Type III and spectral triples

TL;DR

This paper introduces a simple twisting of spectral triples to include type III examples, showing that the core index theory and cyclic cohomology structures remain valid without requiring cohomological twisting.

Contribution

It demonstrates that twisted spectral triples of type III can be analyzed using standard cyclic cohomology and index theory, without the need for cohomological twisting.

Findings

Chern character extends to twisted spectral triples in ordinary cyclic cohomology.

Index pairing remains valid with untwisted K-theory.

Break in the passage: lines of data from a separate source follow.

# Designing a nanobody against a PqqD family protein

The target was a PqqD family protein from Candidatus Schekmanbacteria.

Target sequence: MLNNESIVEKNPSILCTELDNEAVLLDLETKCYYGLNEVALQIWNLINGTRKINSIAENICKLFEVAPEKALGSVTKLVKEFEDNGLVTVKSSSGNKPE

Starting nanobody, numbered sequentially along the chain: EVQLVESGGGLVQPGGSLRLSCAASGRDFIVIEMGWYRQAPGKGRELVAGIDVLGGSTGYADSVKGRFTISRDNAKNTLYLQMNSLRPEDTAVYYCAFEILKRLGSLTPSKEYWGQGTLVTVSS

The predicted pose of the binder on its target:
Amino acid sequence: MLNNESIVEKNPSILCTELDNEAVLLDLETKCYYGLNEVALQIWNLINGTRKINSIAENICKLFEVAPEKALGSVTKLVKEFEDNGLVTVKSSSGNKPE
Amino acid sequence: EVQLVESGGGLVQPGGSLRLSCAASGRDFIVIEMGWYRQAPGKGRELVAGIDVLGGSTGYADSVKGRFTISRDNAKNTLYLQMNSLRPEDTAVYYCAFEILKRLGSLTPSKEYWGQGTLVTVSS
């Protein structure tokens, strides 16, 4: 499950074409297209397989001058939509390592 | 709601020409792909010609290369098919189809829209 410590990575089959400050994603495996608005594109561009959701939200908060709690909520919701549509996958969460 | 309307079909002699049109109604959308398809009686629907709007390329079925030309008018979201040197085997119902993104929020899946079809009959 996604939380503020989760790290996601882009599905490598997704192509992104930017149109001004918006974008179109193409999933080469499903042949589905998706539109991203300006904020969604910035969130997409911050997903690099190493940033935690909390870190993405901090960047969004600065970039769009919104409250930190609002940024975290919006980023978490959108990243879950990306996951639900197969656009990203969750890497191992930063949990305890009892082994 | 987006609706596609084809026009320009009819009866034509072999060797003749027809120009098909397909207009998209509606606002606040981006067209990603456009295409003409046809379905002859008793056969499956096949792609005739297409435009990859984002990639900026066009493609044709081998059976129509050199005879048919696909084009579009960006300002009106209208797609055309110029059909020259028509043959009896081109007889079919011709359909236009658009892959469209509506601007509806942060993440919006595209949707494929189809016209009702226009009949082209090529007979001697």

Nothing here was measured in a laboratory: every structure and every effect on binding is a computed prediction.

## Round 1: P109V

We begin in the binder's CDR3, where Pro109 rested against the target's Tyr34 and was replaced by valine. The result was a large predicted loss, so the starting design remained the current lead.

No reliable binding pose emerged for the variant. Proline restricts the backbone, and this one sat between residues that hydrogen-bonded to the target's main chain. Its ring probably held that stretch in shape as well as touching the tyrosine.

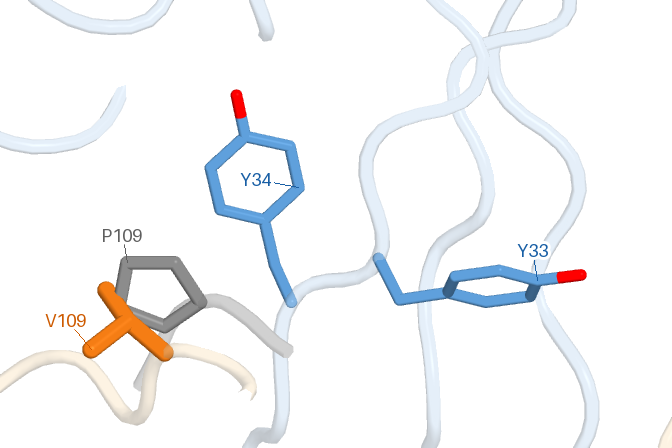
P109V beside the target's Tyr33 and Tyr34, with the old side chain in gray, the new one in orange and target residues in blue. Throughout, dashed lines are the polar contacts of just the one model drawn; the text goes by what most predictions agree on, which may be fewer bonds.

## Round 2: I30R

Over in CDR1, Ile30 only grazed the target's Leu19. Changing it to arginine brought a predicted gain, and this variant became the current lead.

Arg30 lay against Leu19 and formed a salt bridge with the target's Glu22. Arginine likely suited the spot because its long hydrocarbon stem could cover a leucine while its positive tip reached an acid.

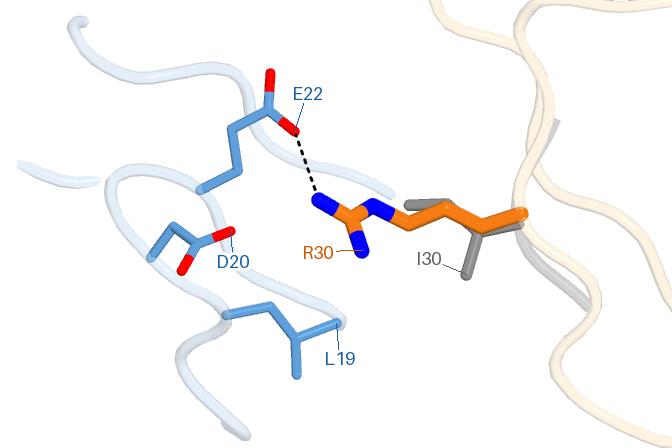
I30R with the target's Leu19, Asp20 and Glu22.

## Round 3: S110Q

No cohomological twisting is necessary for the theory to hold.

Abstract

We explain how a simple twisting of the notion of spectral triple allows to incorporate type III examples, such as those arising from the transverse geometry of codimension one foliations. Since the twisting of the commutators turns the usual hypertrace constructed out of the Dixmier trace into a twisted trace on the coordinate algebra, one would be tempted to interpret that as a manifestation of twisting at the level of cyclic cohomology, akin to that introduced by the authors in the context of Hopf cyclic cohomology. The main point of this note, besides giving simple natural examples of the general notion and developing the first basic steps of the theory, is to show that contrary to the initial expectations no cohomological twisting is in fact required. The Chern character of finitely summable spectral triples extends to the twisted case, and lands in fact in ordinary (untwisted) cyclic cohomology. The same holds true for the local Hochschild character. The index pairing with ordinary (untwisted) K-theory continues to make sense and the index formula is still given by the pairing of the corresponding Chern characters. This opens the road to extending the local index formula, as well as the analogue of the hypoelliptic construction on the dual system together with the corresponding Thom isomorphism, to the context of twisted spectral triples of type III.